Last weekend I did a private in-home childbirth education class with one of my students and her husband. It was really more of a refresher class, since she has already given birth to two beautiful children. I asked her a bit about her past birth experiences to get an idea of what we needed to go over. She proudly told the story of two relatively quick, medical intervention-free births. Then I asked her about her care provider. She moved to NYC recently and was seeing a doctor to whom she was referred by her previous care provider. I was surprised, given the nature of her previous births, to find out that her new doctor is rather conservative and heavily intervention-based. Armed with the knowledge of what she wanted for her birth and what her doctor might suggest, we spent a lot of time discussing how to avoid common routine interventions that may not be necessary in her case.

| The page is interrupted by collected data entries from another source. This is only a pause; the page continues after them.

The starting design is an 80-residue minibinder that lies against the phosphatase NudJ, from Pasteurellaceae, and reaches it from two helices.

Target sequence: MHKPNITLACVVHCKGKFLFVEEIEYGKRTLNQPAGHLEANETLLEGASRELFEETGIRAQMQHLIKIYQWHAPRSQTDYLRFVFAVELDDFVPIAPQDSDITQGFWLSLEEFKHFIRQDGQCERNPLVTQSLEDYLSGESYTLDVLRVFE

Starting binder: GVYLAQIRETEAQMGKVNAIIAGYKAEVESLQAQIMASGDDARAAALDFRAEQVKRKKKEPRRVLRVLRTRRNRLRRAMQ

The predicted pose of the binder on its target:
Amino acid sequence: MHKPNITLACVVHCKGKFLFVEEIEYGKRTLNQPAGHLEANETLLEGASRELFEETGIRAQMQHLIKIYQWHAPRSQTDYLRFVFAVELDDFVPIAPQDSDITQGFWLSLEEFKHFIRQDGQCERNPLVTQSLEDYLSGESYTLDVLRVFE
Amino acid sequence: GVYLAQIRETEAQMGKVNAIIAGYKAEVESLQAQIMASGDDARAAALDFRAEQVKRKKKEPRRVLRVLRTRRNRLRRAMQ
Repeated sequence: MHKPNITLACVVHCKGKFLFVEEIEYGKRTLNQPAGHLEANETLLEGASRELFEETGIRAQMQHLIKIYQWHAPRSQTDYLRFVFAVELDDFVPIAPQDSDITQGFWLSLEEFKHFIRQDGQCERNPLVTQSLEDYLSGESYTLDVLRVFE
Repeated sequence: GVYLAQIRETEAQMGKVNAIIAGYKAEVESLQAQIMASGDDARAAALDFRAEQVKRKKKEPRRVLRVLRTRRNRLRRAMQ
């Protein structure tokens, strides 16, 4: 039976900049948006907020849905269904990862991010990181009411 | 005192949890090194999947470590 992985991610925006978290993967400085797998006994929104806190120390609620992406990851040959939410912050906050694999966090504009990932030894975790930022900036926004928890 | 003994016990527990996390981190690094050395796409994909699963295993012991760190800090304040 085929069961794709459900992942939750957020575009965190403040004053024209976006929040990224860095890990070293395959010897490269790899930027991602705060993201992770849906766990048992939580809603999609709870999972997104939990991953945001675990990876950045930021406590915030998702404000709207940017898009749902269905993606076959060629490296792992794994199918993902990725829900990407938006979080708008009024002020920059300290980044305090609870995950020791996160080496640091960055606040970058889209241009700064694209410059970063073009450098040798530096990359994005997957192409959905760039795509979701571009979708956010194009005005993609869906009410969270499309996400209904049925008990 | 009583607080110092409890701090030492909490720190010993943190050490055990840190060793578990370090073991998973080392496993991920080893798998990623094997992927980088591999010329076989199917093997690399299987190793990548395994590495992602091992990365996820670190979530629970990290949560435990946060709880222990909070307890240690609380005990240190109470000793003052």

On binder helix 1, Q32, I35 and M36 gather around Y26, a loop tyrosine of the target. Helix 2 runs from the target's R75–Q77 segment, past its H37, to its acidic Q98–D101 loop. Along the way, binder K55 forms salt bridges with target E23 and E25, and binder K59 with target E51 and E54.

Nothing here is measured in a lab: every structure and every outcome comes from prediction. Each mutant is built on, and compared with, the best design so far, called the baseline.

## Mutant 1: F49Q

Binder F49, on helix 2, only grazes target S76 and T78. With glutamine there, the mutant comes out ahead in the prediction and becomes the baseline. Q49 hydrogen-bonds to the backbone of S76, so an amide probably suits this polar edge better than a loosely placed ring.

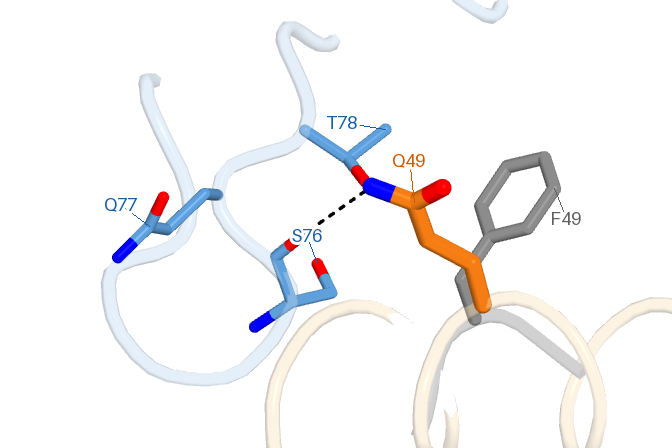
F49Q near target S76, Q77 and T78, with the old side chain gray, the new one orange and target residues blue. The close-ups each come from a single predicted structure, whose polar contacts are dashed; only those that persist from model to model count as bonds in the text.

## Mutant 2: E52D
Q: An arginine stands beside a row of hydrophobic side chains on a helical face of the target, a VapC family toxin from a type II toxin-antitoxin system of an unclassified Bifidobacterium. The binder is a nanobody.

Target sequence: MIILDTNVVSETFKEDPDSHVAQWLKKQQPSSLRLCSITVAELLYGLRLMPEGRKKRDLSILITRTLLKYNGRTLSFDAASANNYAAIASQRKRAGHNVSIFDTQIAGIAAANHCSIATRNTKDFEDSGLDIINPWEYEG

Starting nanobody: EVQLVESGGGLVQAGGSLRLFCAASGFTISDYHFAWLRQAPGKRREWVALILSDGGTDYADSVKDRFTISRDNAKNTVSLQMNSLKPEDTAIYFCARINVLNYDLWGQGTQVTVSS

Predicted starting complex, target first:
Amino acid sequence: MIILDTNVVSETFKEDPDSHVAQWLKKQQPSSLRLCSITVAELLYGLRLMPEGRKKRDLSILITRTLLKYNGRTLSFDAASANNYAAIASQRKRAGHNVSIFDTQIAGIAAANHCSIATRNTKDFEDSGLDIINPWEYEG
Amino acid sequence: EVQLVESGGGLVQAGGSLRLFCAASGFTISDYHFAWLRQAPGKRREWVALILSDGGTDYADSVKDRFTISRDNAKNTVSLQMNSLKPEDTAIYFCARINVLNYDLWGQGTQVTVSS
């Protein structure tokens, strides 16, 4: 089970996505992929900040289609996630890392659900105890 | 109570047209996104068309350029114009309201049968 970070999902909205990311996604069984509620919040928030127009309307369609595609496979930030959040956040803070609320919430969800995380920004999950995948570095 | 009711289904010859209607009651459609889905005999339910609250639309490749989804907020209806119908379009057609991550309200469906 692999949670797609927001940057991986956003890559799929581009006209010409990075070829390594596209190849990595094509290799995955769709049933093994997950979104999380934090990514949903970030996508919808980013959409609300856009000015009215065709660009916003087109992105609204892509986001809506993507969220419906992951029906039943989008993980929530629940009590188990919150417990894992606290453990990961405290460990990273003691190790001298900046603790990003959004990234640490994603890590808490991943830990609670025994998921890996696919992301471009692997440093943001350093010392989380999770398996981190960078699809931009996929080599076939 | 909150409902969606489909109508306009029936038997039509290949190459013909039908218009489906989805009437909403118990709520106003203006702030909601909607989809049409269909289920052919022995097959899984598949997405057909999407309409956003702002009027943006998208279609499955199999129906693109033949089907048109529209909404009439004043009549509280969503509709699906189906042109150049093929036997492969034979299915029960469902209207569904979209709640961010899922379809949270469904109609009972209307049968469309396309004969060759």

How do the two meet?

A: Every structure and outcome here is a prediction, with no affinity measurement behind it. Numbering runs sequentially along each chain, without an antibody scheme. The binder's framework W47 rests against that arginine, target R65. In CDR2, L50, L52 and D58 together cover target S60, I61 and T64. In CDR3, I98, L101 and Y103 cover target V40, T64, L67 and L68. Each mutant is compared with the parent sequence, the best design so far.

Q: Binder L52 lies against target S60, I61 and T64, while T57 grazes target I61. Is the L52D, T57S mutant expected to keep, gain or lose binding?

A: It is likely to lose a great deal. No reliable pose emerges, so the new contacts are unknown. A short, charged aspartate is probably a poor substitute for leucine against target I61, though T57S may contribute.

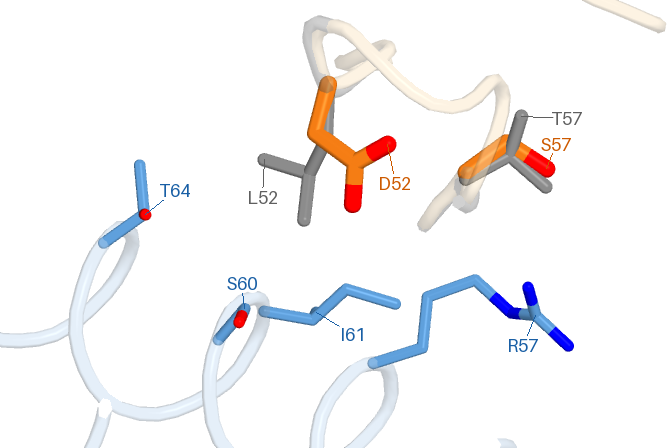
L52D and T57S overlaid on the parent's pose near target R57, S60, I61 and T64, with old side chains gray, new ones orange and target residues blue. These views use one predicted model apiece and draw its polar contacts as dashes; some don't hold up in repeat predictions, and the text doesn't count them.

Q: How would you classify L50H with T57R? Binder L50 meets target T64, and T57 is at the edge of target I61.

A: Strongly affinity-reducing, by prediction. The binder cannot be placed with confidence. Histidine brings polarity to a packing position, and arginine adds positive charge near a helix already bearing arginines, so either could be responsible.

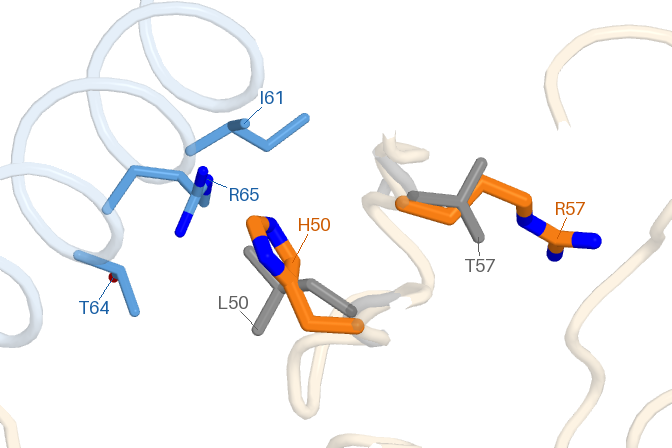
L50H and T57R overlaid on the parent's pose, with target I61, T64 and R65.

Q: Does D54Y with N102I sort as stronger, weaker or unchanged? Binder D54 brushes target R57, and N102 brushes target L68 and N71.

This meeting led me to thinking about the importance of choosing a care provider who best aligns with your philosophy of birth. There is not one right way to birth. I believe that the ‘best’ birth possible is one in which a woman is making informed, educated decisions – whatever those are. And not every care provider is a good match for every woman – care providers will tend to have their own opinions, based on their experience (and other factors) about what is best. Selecting a care provider for your upcoming birth is probably one of the most important choices you will ever make. It will set the tone for much of your pregnancy and birth. If you and your doctor are not on the same page about your options, you may be in for an uphill battle when it comes time to give birth.

Unfortunately, many women wait until too late in the game to educate themselves about their many options, especially with regard to medical interventions, and find out at the last minute that the hospital and care provider they have chosen will not honor their choices. Ironically, almost every mother I know spends a lot of time researching and interviewing pediatricians they will soon rely on for the care of their new baby. I urge expectant moms to have the same zeal when choosing the care provider who will be assist them in delivery. And don’t just rely on the recommendations from friends and family – Do your homework. Ask questions. Get answers. Find a care provider who gives you confidence about your pregnancy, listens to you and acknowledges your concerns, and respects and supports your choices. And don’t assume that you should stick with the care provider who you’ve been seeing for your ‘well-woman’ annual exams. Even if you feel you have a very good relationship with your current provider, you may find that his or her ideas about childbirth are not in line with your own.

On a personal note, I have been seeing an OB/GYN (Dr. Lee- he is really great!) for my yearly exams for ten years. To be honest, I chose him when I first moved to NYC because he was right off the A train and so it was convenient for me. Luckily, he turned out to be a great doctor. When I started talking to him about getting pregnant, I was very honest with him and told him that I would be switching to a home birth midwife. He was totally supportive and not defensive about it in the least. Actually, he said he expected that from me. The reason I bring this up is this: Even though I think Dr. Lee is fantastic – he gives me lots of time in my exams, answers all of my questions (even my doula questions) – he is much more routinely intervention-based than I would feel comfortable with when it comes to childbirth.

Childbirth is a challenge in and of itself. You don’t want to put yourself in the position of having the extra-added challenge of battling your care provider. He or she should be your teammate, not your adversary, and so you should align yourself with someone who, after gathering all of the pertinent information and thoughtfully considering it, will be there for you – not just with you – and certainly not against you.